林漠煙抬眸看向他,小心翼翼道:“侯爺不怪妾身便好。”
見她如此小心,魏成風心中也不是滋味。
魏明珠:“既然如此,那便派人去將春姨娘找回來,這賤人膽敢做出這樣的事情,咱們靖南侯府絕不能放過她。”

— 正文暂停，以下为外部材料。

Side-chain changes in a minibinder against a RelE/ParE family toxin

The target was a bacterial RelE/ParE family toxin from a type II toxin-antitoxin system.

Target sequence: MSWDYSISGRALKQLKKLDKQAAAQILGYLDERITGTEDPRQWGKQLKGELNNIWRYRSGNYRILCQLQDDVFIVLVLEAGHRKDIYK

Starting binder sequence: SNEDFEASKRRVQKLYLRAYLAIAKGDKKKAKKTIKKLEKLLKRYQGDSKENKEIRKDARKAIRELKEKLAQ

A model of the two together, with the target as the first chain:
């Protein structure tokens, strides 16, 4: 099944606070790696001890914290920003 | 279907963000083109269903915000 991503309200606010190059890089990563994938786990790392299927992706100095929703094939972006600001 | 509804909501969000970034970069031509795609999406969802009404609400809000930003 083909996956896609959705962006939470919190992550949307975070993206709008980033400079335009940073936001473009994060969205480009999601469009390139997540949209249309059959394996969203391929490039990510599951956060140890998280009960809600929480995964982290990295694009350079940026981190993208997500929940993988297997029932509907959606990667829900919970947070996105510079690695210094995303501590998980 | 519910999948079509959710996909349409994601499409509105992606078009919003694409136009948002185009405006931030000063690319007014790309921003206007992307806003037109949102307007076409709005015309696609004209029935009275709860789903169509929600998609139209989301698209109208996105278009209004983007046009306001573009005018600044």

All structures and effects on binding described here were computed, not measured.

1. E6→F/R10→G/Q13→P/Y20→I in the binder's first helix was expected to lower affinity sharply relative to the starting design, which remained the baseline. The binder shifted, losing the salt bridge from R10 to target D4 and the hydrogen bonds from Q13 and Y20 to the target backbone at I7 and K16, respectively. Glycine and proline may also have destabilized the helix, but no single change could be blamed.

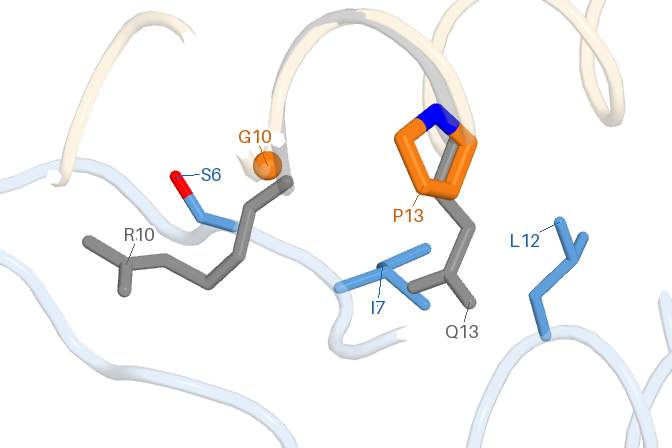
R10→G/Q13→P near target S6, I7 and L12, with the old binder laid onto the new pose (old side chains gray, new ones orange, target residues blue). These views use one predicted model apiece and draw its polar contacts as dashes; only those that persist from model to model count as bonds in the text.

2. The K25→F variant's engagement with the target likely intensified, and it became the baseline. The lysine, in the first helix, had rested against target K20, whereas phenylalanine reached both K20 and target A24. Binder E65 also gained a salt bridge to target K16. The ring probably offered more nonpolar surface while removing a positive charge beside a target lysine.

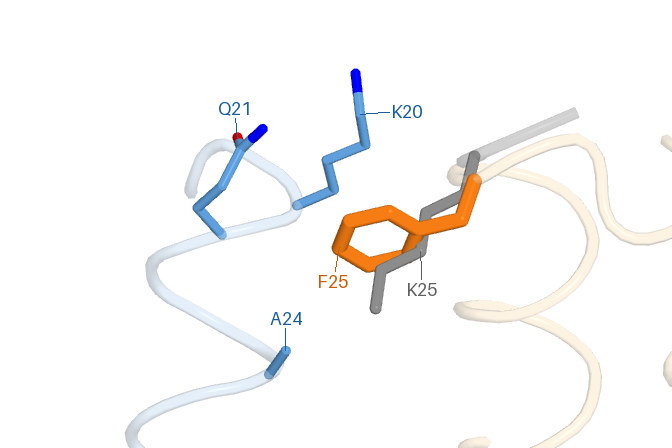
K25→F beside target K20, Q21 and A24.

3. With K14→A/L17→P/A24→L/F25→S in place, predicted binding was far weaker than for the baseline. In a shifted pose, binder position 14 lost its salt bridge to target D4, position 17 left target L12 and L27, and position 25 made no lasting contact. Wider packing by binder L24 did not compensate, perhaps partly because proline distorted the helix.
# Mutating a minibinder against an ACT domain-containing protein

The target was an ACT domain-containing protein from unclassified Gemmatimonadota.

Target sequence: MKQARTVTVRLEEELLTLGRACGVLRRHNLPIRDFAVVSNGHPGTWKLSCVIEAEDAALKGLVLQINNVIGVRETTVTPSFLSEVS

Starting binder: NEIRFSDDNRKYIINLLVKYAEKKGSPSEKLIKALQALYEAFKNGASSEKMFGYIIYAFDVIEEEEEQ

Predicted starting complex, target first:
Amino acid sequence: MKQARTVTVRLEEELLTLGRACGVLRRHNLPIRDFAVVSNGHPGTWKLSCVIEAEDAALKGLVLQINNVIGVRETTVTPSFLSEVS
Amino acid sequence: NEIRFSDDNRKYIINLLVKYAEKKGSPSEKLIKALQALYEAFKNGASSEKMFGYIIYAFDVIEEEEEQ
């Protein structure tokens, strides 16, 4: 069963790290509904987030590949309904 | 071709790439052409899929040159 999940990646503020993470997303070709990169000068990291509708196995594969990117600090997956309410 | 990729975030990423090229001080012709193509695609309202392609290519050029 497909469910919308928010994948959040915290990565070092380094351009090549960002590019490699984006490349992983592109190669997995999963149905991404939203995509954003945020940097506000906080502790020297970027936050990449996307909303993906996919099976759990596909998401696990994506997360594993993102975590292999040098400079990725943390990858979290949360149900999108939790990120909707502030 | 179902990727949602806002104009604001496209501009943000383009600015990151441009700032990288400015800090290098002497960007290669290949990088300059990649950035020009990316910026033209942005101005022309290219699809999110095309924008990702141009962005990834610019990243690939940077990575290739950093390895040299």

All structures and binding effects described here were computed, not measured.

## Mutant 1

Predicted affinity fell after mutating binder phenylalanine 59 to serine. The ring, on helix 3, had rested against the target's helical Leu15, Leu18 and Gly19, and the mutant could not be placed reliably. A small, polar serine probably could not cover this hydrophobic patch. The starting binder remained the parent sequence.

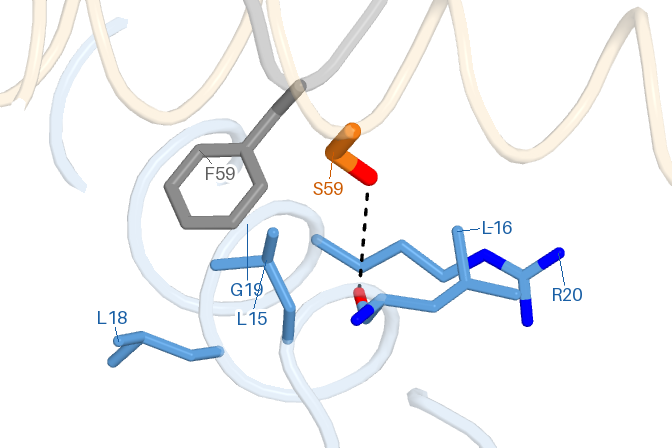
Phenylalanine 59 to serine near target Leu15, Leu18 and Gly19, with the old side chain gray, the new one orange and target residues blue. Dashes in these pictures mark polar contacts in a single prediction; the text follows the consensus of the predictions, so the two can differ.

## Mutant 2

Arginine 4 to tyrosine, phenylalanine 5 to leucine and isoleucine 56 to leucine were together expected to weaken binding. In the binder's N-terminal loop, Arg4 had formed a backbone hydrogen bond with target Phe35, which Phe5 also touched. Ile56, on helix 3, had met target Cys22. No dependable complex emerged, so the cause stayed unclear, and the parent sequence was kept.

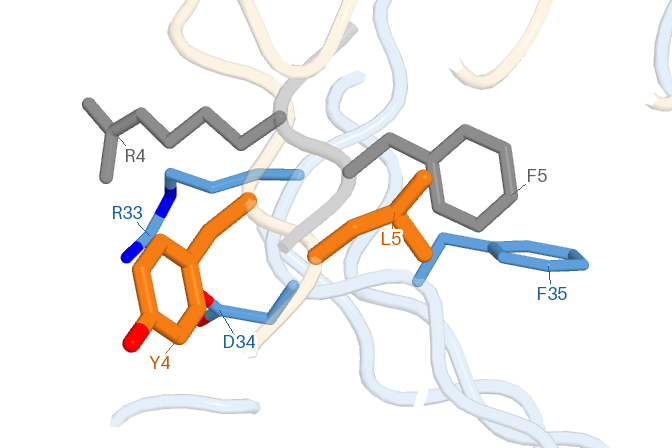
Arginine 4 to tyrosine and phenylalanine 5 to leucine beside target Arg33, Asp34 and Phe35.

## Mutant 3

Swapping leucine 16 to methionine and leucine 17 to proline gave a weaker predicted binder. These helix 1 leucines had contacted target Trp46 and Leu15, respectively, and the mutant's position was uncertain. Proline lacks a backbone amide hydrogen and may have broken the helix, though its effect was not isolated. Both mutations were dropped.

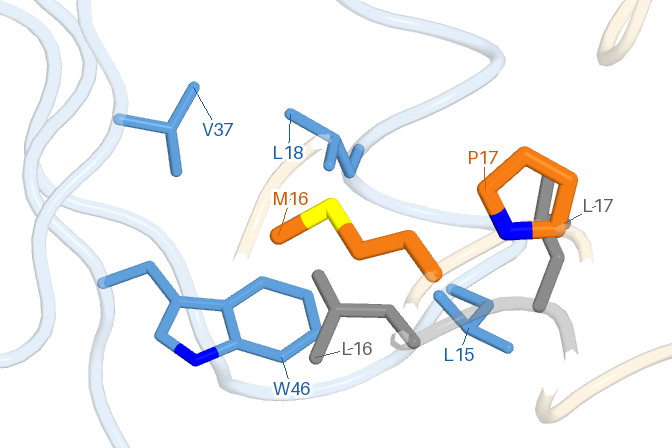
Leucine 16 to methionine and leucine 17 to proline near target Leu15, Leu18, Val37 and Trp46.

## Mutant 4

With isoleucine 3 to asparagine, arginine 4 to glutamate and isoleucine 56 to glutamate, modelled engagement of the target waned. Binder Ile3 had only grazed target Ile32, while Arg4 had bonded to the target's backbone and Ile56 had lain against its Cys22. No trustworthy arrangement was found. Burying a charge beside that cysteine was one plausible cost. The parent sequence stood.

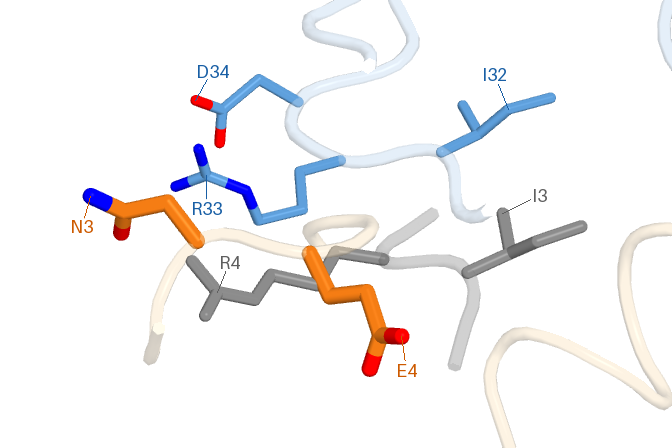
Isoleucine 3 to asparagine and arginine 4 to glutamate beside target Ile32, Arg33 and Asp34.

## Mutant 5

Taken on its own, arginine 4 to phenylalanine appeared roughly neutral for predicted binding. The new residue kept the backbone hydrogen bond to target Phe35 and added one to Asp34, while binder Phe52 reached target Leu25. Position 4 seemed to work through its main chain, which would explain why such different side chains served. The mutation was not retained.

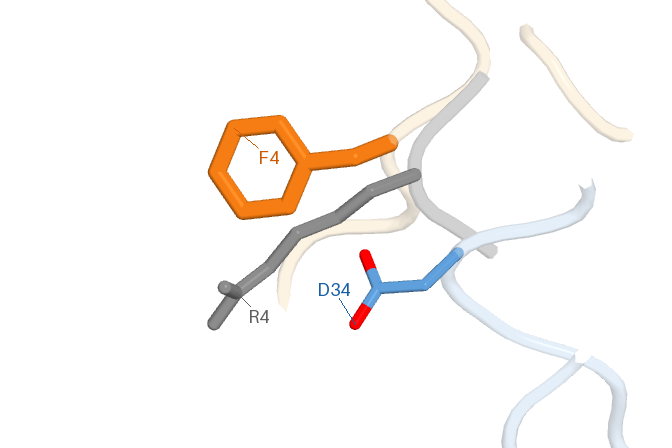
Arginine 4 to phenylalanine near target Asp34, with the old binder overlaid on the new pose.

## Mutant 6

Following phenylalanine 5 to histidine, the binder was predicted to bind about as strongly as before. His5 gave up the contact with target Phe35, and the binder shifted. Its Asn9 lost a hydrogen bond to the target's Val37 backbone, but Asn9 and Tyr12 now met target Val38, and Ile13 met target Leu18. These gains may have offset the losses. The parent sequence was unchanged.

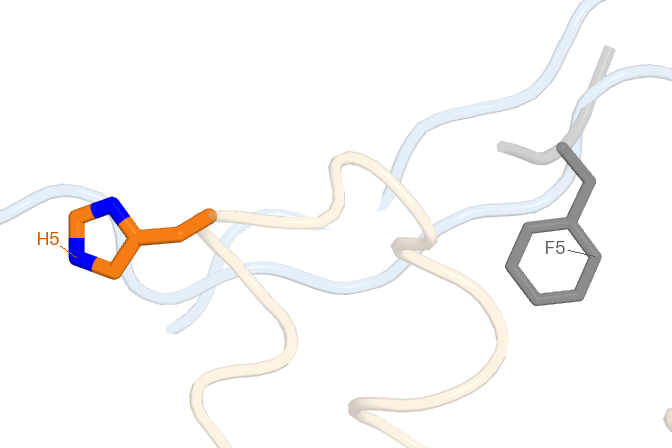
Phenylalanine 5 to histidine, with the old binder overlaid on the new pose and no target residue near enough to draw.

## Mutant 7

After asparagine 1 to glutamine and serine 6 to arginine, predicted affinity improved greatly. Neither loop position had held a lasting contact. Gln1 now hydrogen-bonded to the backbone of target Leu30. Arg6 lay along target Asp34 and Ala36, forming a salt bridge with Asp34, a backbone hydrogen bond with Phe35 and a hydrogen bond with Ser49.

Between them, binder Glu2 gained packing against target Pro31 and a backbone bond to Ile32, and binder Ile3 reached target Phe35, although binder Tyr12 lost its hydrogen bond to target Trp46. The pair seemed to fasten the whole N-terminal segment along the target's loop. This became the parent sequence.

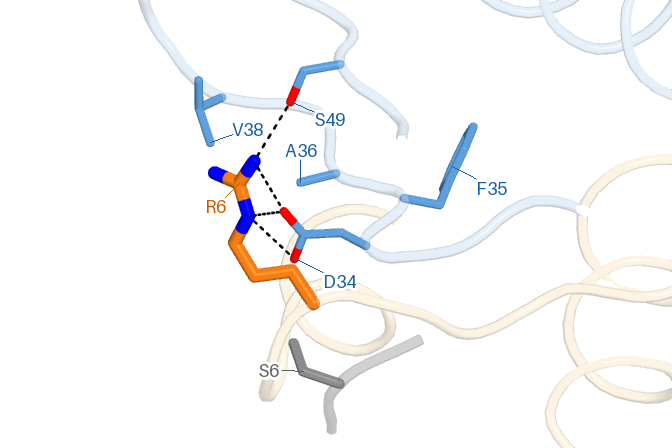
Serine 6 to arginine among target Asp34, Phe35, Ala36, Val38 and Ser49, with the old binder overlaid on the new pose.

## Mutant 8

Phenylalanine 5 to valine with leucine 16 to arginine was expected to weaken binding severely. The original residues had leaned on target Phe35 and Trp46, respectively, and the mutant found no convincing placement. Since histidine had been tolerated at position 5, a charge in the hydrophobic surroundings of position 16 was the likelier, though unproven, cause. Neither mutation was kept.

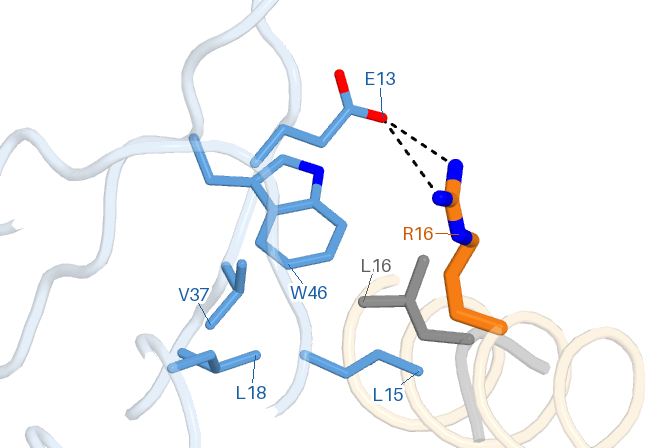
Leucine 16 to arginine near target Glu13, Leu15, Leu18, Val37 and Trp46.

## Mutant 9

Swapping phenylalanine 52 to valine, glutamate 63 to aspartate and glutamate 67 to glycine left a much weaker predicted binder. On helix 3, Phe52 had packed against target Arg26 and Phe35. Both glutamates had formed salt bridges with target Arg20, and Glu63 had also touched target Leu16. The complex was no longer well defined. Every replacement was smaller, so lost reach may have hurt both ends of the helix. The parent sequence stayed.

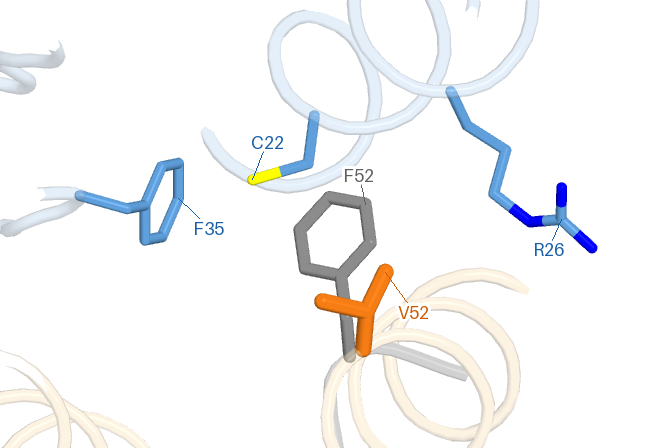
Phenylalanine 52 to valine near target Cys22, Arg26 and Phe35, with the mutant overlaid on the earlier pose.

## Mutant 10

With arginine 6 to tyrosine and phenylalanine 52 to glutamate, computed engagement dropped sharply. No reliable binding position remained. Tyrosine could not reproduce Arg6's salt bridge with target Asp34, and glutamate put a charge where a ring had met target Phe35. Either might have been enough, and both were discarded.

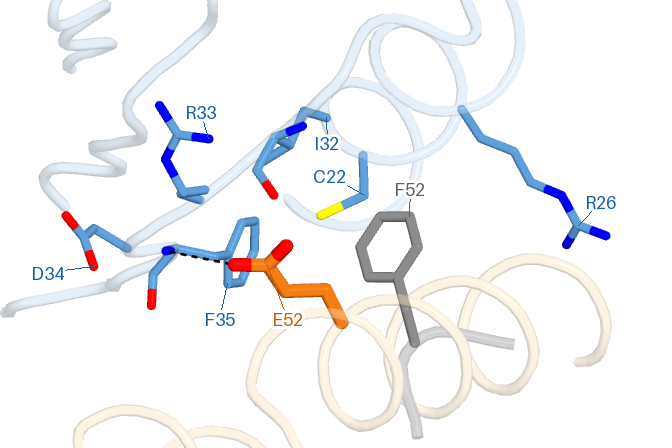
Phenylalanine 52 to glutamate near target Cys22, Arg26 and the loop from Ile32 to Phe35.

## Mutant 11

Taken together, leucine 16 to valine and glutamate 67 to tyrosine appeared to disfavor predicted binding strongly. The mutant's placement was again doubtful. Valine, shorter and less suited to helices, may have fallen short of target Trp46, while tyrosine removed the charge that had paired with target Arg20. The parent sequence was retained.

林漠煙臉上浮現出一絲難色,她道:“二小姐,我已經派人去找過了,只是這春姨娘就跟人間消失了一般,怎么也找不到。不如……咱們過好自已的日子,就當她死在外頭了,如何?”
林漠煙并不想找春姨娘。
找不到春姨娘,久而久之,大家自然會當她死了一般。
可若是找到了,那才是一個麻煩。
魏成風:“煙兒說得有道理,明珠,咱們侯府接下來所有的力量,該助你一臂之力才是,不用再多花精力去找一個妾室了。”
林漠煙還不太明白魏成風這話的意思。
魏老夫人也疑惑道:“成風,你這話是何意思?”
魏成負笑道:“太子有意向陛下求娶明珠。”
魏明珠小臉一紅,又害羞又得意。
魏老夫人一聽,滿面紅光,她笑道:“太好了!實在是太好了!”
只有林漠煙干巴巴的擠出一絲笑容。
魏明珠本就看不起她,待她成了太子妃,恐怕會更加看不起自已這個嫂子了。
不過,魏明珠能嫁入皇室也有好處,待她的溪月長大了,也能搭上魏明珠這個姑姑的身份。
說不定,到時候溪月也能像魏明珠一樣嫁入皇室。
一家人歡喜的用過晚膳,林漠煙拿出了她早就準備好的東西。
她將兵器圖紙擺在魏成風和魏明珠面前,魏成風看過之后,面露驚訝之色。
“這……這兵器設計得如此巧妙,實在是高人之作啊,漠煙,你是從何處得到這兵器圖的?”
林漠煙原本是想說,這是滿滿畫的。
可她話到嘴邊,道:“侯爺,這是溪月畫的。”
魏明珠也道:“溪月,她小小年齡如此有才華?”
“是。”林漠煙笑道:“明珠,待你嫁給太子后,六公主伴讀的位置也空了下來,不如,這位置讓溪月頂上,如何?”